6. The Beilein Decision

College basketball lost one of its top coaches Monday when John Beilein decided to coach one of the worst teams in the NBA (the Cleveland Cavaliers) over one of the best programs in the Big Ten (Michigan).

Reaction was mixed among former NBA players at the golf event. Put former Vanderbilt and Bulls center Will Perdue in the camp that questioned whether Beilein and Cleveland made the right move.

His skepticism is reasonable. Perdue wondered if a 66-year-old coach with no NBA experience can succeed with a team that had the second-worst record in the league and has never been a free agency hot spot.

"He definitely needs to hire assistants with NBA experience," said Perdue, an NBA studio TV analyst in Chicago. "It's a totally different game."

7. Mark Clayton: Hall of Famer?

Jacoby is not the only former U of L player who has danced on the edge of making the Pro Football Hall of Fame. Former Card Mark Clayton put up big numbers with the Dolphins.

Clayton was Dan Marino's favorite receiver during his early years in Miami, making five Pro Bowls and one Super Bowl. Clayton ranks in the NFL all-time Top 50 in touchdowns (84) and receiving yards (8,974) and still has hopes of getting the call from Canton.

Based in Houston, Clayton works in radio and has raised four children.

"I have three boys and a girl, and none of my kids played sports," he said. "But they're all very good students and I've told them that means more to me than anything that you ever could have played.

"Your brain will take you a lot further than any sports will."

8. McCarron Fine With Saez Suspension

Chris McCarron navigated the traffic, weather and rough-riding tactics to win a pair of Kentucky Derbies.

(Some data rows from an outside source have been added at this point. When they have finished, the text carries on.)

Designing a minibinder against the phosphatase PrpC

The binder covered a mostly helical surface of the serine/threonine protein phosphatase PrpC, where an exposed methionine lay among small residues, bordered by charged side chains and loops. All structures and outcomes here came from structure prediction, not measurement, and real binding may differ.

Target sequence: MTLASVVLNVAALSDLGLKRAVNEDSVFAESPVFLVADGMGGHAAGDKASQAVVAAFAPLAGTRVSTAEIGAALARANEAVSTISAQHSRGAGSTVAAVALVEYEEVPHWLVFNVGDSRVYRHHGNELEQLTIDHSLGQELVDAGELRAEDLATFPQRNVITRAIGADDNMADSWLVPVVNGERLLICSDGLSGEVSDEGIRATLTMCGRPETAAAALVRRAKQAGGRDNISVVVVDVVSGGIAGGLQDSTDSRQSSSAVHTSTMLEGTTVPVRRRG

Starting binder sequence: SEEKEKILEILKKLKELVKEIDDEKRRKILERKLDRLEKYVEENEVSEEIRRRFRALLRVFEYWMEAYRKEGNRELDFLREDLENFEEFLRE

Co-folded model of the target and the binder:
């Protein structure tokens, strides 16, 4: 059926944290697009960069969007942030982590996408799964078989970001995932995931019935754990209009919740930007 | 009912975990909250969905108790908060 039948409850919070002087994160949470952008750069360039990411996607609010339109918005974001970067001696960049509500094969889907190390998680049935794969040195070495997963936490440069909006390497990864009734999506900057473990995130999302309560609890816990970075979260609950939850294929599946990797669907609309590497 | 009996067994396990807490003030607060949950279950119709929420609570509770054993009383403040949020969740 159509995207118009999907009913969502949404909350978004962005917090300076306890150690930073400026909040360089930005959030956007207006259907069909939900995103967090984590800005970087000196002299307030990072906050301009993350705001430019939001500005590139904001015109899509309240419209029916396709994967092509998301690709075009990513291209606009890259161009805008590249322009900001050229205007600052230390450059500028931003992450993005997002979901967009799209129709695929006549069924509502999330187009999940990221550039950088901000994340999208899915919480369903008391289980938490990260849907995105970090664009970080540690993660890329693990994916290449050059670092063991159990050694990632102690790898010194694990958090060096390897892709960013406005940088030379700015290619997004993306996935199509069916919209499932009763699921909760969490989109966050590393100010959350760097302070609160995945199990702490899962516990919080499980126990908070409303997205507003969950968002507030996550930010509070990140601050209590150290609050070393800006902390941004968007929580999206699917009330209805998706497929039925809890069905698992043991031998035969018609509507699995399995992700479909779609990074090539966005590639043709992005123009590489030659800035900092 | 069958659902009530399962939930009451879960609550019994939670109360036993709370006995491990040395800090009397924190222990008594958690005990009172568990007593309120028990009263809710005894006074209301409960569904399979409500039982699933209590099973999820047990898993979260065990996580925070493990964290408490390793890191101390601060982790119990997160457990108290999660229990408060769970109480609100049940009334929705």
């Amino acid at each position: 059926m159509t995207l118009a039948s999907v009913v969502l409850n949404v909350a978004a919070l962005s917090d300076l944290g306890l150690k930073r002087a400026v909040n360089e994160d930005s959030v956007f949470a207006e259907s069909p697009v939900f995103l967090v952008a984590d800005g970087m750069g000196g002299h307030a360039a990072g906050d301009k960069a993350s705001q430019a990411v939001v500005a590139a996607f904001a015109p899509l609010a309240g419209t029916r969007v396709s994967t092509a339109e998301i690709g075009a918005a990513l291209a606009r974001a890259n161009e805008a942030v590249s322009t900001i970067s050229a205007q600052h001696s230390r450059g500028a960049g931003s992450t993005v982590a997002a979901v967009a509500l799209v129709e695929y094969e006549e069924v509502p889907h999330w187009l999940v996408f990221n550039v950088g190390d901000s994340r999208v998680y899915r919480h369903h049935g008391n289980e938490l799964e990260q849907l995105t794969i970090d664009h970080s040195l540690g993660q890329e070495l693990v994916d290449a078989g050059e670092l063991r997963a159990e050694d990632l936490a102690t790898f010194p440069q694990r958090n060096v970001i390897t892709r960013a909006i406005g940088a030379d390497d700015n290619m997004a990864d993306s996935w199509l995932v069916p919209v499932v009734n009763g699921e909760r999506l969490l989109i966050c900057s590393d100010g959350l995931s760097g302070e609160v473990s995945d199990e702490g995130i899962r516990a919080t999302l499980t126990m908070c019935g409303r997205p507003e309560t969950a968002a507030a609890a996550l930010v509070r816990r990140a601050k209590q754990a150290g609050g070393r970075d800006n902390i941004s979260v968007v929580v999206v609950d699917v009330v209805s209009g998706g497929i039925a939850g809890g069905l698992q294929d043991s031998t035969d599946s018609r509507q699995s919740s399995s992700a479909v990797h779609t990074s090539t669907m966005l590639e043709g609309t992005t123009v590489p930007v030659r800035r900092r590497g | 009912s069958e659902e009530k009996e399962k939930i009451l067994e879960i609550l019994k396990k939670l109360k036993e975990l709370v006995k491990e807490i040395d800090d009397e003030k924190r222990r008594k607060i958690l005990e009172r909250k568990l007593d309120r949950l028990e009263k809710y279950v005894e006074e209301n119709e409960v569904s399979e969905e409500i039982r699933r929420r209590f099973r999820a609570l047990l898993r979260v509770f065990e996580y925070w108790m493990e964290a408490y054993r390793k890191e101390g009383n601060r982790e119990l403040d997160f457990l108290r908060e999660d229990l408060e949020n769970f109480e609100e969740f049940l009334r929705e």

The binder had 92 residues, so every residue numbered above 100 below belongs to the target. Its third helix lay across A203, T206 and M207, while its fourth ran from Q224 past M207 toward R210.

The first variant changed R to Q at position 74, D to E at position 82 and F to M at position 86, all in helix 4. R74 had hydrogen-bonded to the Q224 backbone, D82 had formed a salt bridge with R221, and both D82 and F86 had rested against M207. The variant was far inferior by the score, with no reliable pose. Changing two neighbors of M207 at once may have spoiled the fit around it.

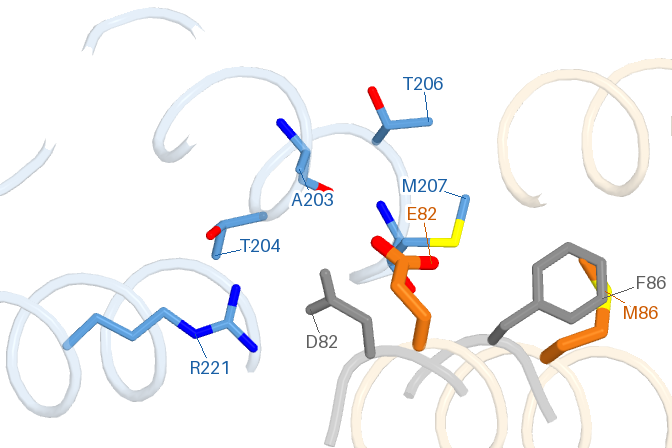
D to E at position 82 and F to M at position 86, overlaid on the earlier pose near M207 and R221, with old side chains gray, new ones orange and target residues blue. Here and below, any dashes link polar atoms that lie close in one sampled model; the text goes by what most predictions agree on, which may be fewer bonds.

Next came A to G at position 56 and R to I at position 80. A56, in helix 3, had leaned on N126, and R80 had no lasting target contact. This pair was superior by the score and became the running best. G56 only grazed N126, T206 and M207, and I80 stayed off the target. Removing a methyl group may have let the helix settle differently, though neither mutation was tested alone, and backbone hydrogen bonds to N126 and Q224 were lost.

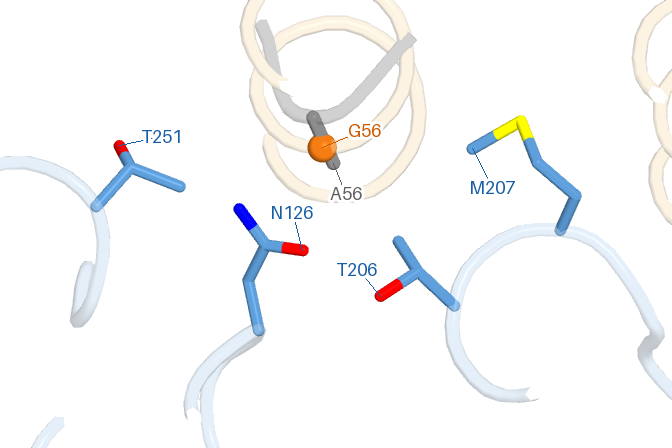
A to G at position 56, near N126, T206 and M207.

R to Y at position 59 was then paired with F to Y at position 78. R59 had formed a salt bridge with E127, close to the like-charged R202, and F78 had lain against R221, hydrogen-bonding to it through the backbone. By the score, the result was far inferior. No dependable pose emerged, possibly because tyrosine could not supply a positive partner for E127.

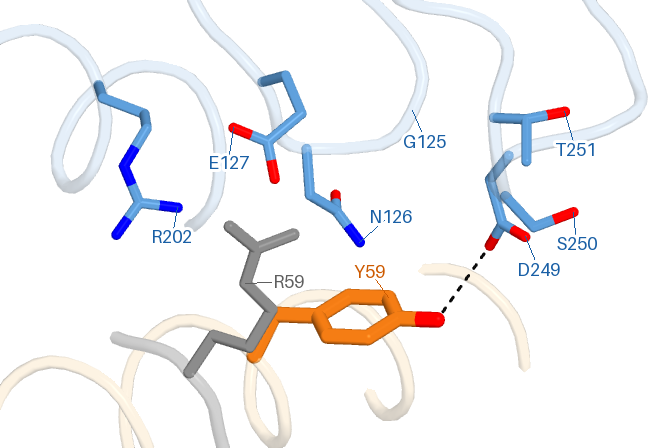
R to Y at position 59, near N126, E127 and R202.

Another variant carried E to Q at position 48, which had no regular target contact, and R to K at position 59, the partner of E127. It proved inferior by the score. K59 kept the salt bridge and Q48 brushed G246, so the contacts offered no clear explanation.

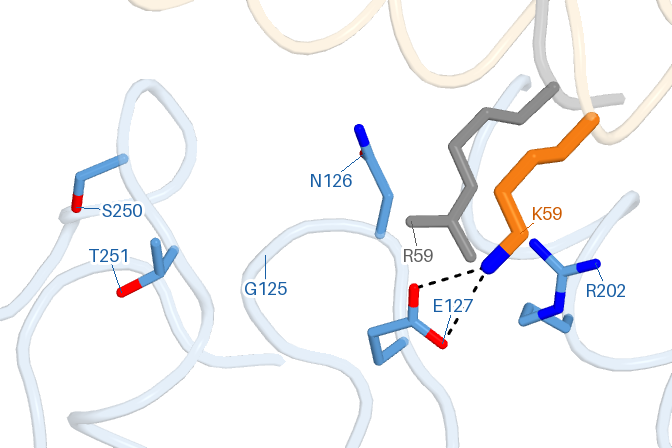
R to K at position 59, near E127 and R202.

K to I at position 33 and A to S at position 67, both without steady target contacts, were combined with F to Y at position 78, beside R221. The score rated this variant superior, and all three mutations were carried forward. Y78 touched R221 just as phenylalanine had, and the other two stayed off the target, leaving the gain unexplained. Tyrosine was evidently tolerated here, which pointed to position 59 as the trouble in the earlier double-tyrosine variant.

In fact, McCarron said that he and his mount (Alysheba) nearly went down after an incident with Bet Twice in the 1987 Derby.

McCarron said he had no objection to the decision by the Churchill Downs stewards to suspend jockey Luis Saez for 15 days because of the incident that led to the disqualification of Maximum Security in Kentucky Derby 145.

McCarron said that he agreed the horse was spooked by something as he moved into the clubhouse turn but said Saez could have maintained better control over Maximum Security.

"He could have made a better effort," McCarron said. "I mean he almost dropped that kid (on War of Will). He almost dropped (another horse), too."

So McCarron did not have an issue with the first DQ of a Derby winner for an incident on the track?

"Not after I had the opportunity to see all the angles (the stewards) had," he said.

McCarron agreed that the Derby has always been a difficult race to ride -- and win. You'd better be prepared for everything. His ride on Alysheba proved that.

"I got bothered real bad about 100 yards out of the gate in that race," he said. "I had to snatch up. My rear end hit the saddle. That's why he was so far back.

"And the incident in the stretch is famous. Bet Twice ducked out in front of me and I clipped his heels. Alysheba almost went down. And if he was going down, I was going with him."

9. Baseball Top 5

I'm a super-sized baseball fan. It's baseball season. You'll have to indulge me with this item because until the calendar picks up I'm going to rank the top five teams in baseball

1. Cubs -- They took the first week of the season off and already have the best record in the National League.

2. Astros -- The Twins have a better record but the Astros have more experienced talent.

3. Twins -- Cleveland's ownership is pinching pennies which will enable Minnesota to win the Central division by 8-to-10 games.

4. Rays -- The only pitching staff in MLB with an earned run average under 3.00

5. Dodgers -- They can pitch and lead the National League in home runs, too.